1. Area of circle: A = p*r*r
2. Area of sector: S = a*r*r/2 (a is central angle in radians)
3. Area of triangle: T = sin(a)*r*r/2
4. Area of segment: M = S-T = a*r*r/2 - sin(a)*r*r/2 = (r*r/2)*(a - sin(a))

To use your example, A = 100 and M = 100-20 = 80.

From (1), r=5.64 and from (4):

80 = (5.64*5.64/2)*(a - sin(a))
5.03 = a - sin(a)

Given the relative simplicity of this analysis so far, I suppose it's the non-invertibility of the final expression that is your actual concern. This is indeed a problem that is most readily solved by iterative approximation.

If you want a crude non-iterative estimate, I guess you could take the first two terms of the Taylor Series expansion of sin(a) = a-(a^3/3!). Since the a terms will cancel this will allow you to solve for a algebraically, however it will only be accurate near a=0 so you might need to adjust to get a better approximation.
 
Thanks LiteYear.

Yes, I was hoping to derive an equation that would let me for example feed in the radius and a required percentage exposure, which would then return the required lift of the guillotine to reveal the required percentage.

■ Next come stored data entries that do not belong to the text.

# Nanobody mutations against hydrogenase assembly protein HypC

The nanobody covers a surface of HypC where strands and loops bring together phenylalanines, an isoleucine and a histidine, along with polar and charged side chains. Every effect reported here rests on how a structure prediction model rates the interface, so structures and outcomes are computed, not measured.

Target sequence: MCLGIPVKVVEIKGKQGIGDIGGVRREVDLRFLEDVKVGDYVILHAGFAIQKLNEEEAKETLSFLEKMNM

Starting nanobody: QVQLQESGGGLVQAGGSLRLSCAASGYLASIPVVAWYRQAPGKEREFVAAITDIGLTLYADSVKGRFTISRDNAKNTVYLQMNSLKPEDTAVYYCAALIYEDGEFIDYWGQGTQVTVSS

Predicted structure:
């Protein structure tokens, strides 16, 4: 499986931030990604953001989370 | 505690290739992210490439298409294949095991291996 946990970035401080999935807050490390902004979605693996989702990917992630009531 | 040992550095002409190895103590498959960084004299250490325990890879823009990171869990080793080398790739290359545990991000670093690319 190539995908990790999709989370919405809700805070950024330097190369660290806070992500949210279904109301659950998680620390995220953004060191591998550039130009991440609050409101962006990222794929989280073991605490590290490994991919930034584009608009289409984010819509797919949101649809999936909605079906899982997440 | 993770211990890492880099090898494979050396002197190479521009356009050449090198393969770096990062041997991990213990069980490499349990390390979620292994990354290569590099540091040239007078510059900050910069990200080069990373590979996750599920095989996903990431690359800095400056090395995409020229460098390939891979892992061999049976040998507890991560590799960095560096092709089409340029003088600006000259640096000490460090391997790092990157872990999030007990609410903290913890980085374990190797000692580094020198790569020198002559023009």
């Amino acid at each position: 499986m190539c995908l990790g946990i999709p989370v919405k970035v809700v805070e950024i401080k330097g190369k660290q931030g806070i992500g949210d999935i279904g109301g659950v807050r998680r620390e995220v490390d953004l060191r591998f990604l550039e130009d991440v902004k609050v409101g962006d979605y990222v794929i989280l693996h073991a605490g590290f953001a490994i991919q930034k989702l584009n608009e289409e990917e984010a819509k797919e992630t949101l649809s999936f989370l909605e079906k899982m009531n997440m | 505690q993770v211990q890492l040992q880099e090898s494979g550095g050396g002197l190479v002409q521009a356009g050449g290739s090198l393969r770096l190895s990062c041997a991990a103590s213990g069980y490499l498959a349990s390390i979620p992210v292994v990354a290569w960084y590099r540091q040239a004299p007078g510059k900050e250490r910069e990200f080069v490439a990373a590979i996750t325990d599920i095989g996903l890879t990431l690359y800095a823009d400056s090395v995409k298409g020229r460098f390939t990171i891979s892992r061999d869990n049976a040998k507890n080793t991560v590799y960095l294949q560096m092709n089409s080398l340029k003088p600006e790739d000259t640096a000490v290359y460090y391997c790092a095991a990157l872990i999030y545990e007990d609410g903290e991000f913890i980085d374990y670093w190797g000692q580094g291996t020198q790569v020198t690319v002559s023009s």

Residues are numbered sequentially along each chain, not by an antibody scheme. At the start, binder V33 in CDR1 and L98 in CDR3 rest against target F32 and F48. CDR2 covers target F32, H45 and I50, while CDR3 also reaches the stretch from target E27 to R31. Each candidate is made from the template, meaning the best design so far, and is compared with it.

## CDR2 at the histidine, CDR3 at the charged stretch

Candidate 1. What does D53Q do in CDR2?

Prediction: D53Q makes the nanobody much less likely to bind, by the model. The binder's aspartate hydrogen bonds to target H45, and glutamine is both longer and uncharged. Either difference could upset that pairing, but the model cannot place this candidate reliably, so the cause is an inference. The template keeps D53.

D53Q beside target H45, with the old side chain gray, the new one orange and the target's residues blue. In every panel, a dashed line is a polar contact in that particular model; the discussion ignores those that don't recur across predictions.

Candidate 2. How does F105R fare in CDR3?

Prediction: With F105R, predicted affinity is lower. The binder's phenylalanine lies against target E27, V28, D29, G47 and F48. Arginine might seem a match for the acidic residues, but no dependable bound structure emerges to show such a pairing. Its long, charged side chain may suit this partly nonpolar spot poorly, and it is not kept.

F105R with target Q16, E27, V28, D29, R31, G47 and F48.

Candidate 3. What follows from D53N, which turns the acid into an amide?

e.g. I have a circle radius = 17.85mm

By how many millimetres would a guillotine need raised in order to expose 14.75% of the circle's area?

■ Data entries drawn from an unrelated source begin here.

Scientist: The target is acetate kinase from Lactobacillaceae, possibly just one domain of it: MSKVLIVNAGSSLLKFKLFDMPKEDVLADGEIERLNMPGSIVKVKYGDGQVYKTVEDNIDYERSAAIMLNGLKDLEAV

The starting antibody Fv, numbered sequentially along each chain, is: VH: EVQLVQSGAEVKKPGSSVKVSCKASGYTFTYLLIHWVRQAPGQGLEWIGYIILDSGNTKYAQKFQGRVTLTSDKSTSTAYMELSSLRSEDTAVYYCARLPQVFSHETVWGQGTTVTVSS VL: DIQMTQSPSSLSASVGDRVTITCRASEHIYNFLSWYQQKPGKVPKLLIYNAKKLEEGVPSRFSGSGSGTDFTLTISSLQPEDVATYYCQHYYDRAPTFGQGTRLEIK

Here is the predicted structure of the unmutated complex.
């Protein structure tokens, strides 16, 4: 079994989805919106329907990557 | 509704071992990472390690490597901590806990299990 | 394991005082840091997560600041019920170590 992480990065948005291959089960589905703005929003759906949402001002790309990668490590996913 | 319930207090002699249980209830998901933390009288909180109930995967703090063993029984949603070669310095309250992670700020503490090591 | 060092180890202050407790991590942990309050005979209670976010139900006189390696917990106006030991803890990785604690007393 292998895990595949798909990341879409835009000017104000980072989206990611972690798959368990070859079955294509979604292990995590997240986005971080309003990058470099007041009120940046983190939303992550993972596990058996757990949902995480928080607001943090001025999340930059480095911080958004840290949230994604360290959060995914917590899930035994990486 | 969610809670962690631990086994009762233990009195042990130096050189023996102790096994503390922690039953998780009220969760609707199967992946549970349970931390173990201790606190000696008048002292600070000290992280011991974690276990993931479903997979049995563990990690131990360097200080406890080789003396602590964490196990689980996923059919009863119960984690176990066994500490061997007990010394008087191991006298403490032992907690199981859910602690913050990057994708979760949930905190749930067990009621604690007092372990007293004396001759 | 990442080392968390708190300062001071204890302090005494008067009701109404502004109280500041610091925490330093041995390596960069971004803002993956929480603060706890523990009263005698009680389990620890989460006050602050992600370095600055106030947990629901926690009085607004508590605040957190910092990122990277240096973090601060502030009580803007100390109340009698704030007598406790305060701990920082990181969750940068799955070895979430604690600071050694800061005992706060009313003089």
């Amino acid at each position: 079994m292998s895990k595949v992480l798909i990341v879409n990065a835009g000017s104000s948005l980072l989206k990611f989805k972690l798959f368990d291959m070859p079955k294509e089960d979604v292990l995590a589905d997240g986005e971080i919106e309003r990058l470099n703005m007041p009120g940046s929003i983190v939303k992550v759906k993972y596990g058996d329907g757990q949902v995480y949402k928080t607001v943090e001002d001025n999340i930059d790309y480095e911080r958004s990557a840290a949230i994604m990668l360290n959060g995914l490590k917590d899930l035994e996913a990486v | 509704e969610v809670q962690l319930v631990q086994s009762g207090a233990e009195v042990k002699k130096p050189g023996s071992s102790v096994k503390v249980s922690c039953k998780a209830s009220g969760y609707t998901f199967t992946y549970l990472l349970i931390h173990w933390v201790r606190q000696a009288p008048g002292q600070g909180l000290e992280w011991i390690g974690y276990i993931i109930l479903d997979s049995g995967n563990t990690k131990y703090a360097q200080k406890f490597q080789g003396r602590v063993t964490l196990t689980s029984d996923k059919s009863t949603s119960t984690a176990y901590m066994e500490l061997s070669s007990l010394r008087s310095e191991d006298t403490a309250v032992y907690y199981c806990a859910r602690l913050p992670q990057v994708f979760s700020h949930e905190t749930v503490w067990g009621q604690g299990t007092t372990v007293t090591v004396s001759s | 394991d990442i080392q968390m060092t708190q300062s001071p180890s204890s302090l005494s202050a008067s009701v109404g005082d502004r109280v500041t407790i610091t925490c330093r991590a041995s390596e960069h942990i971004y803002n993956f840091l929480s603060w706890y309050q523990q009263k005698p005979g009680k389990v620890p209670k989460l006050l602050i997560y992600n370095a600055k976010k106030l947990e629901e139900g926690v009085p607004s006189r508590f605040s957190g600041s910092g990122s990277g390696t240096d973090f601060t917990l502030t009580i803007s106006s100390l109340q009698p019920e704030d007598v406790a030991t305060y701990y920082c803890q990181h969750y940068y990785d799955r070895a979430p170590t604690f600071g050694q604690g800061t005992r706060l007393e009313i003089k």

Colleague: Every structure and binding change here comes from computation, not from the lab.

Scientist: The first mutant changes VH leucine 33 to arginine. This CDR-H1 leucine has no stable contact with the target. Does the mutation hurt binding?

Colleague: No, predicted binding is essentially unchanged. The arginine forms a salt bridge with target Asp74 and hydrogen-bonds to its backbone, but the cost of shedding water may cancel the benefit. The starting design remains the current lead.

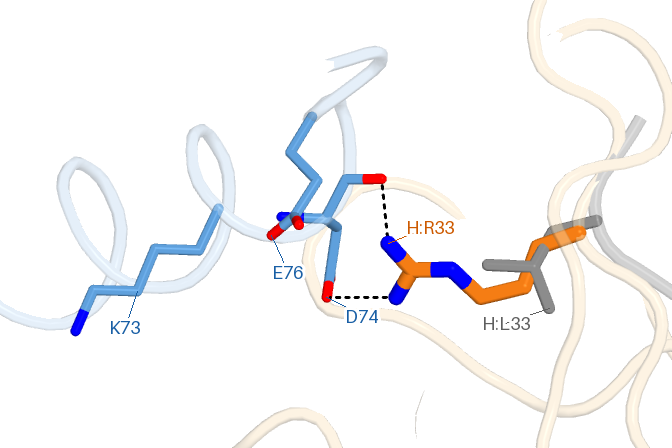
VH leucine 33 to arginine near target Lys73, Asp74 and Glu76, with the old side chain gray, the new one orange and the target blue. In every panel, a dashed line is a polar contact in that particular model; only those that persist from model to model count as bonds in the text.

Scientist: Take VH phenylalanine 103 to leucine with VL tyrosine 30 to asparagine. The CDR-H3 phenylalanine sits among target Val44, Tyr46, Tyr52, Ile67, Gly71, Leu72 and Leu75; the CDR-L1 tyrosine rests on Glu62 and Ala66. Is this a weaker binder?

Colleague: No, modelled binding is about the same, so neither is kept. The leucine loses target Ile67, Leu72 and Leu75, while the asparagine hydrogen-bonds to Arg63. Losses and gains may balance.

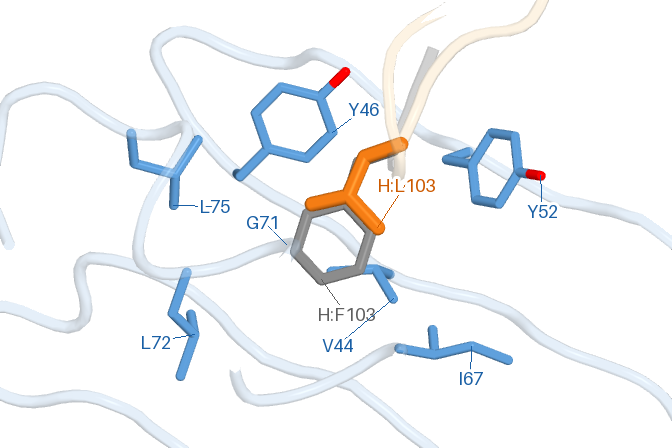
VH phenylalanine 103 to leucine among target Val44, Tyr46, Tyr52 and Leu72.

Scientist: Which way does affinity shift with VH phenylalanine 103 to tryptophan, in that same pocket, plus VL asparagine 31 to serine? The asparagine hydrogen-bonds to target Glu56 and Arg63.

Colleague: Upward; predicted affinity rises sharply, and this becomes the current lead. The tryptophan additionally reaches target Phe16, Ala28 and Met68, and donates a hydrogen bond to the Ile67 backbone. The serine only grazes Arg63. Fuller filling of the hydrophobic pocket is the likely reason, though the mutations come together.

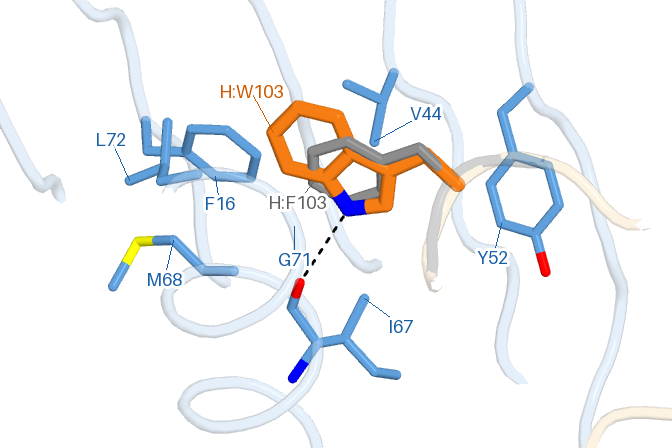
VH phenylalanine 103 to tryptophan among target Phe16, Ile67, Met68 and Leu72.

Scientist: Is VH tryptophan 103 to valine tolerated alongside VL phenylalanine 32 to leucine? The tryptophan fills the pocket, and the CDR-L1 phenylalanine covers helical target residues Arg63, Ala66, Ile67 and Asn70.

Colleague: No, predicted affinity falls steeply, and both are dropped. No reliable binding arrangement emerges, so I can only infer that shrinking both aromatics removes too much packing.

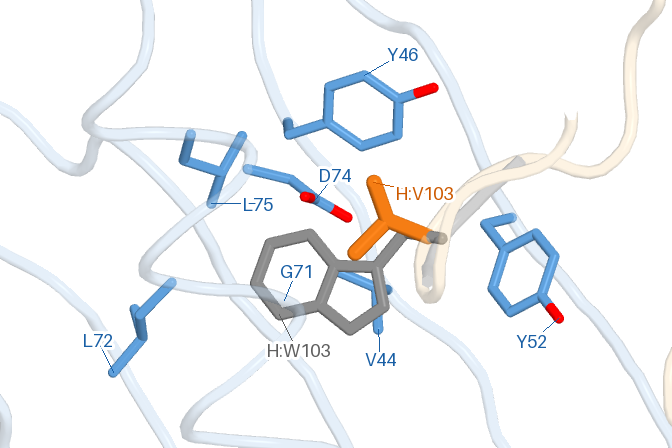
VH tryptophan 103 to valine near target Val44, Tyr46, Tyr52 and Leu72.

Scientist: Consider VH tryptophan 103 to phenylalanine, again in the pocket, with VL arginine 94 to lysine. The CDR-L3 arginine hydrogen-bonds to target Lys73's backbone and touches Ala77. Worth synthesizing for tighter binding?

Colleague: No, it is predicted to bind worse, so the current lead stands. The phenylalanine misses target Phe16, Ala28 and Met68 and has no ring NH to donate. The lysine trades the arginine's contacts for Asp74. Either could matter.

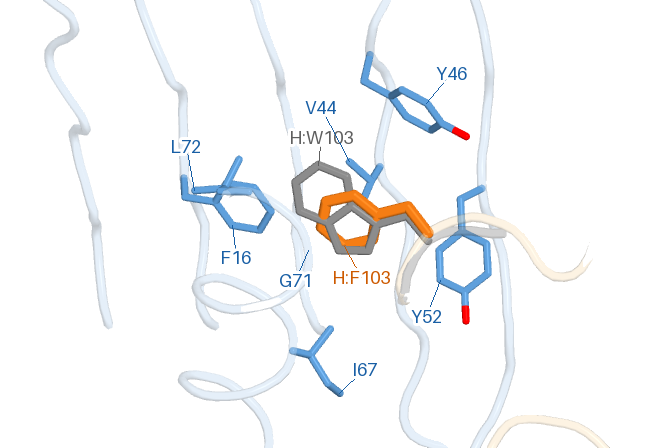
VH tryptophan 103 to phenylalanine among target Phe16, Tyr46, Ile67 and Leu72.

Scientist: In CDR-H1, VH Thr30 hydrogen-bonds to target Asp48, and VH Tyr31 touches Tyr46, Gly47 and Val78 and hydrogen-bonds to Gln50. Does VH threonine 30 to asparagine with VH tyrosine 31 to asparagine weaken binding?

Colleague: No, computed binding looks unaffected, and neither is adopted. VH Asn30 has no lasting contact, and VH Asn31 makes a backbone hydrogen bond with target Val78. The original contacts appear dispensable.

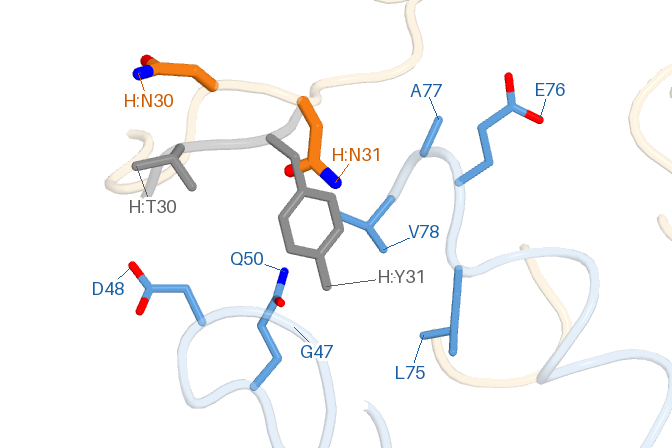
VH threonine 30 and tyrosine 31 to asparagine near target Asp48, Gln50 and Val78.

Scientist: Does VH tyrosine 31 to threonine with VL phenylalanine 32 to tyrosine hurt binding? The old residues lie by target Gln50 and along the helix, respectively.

I always feel a bit disappointed when the only solution is via iteration.

It just feels to me that there should be a nice clean solution to such simple problems.

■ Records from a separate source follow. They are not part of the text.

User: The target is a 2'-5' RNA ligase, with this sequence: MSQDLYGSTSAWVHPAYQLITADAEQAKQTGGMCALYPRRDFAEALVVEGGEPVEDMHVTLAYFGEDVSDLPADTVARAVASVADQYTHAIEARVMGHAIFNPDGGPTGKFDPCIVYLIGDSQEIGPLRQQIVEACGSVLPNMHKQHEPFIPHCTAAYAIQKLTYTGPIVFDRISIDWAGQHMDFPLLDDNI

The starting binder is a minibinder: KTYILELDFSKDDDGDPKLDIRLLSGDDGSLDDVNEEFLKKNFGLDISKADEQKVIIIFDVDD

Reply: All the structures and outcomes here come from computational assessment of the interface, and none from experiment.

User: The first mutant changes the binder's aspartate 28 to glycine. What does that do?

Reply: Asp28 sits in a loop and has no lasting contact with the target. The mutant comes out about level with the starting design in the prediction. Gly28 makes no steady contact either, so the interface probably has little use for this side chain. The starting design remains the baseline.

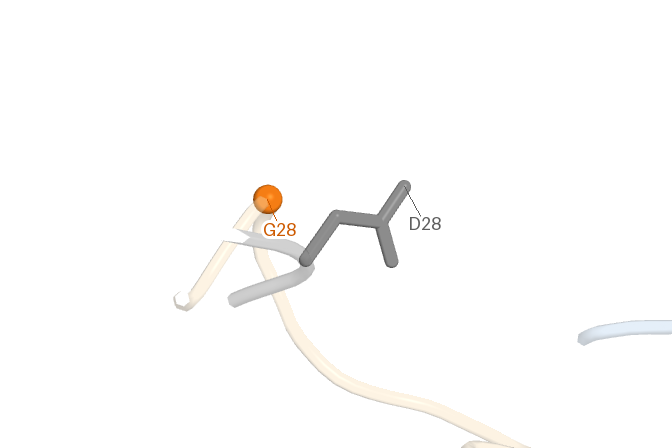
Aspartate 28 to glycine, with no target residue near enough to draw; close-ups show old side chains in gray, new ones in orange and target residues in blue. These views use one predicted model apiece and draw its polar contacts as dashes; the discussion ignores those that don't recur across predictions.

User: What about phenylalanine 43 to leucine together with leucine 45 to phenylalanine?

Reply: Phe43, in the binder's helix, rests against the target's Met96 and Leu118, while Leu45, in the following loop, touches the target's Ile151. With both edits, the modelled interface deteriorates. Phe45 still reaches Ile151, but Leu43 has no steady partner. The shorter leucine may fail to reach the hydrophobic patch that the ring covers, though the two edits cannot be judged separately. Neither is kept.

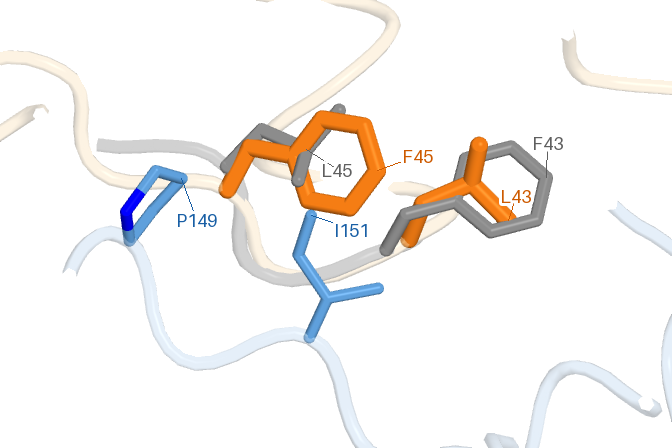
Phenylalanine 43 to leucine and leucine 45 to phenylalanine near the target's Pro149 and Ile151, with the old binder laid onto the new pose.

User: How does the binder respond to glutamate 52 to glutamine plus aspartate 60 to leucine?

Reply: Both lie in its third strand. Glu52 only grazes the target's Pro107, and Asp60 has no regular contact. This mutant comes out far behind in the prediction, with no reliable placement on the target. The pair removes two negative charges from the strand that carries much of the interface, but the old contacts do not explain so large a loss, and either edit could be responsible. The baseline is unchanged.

It almost feels like a shortfall in mathematics if you know what I mean.

I somehow believe there is a solution to such problems in another dimension, other than the one we are experiencing now, if that doesn't sound too David Ickey :)

Thanks for your input just the same.
 
Yeah, it does seem to be a gaping hole given maths sophistication in general. But such results are not uncommon - the only reason they seem that way is that the examples used in a standard maths education avoids them!

The reason the equation is not invertible in the first place is because it is not a one-to-one function - there are multiple inputs that give the same output. Therefore no inversion exists. Why you can't just restrict the domain to create a one-to-one function and then invert that... well that's a deep question! Unsatisfying yes, uncommon no. In fact, as soon as you involve pi or another transcendental number, it is optimistic to expect an exact solution!

The sector area problem itself is discussed in some detail here:


and in the linked solution page here (look at the very bottom):


The last reference in particular at least gives a fast, simple iterative solution based on Newton's Method.
 
Another option is an approximation approach. Plotting area of the segment as a function of the distance of the blade, h, below the center of the circle results in nearly a straight line from h = 0 to about h = 0.8*r. I've not figured out the general case, but using h = 0 and h = 0.675*r, results in an area estimate that's less than 1% in error. With some optimization, it looks like you could get an error of less than 0.8%.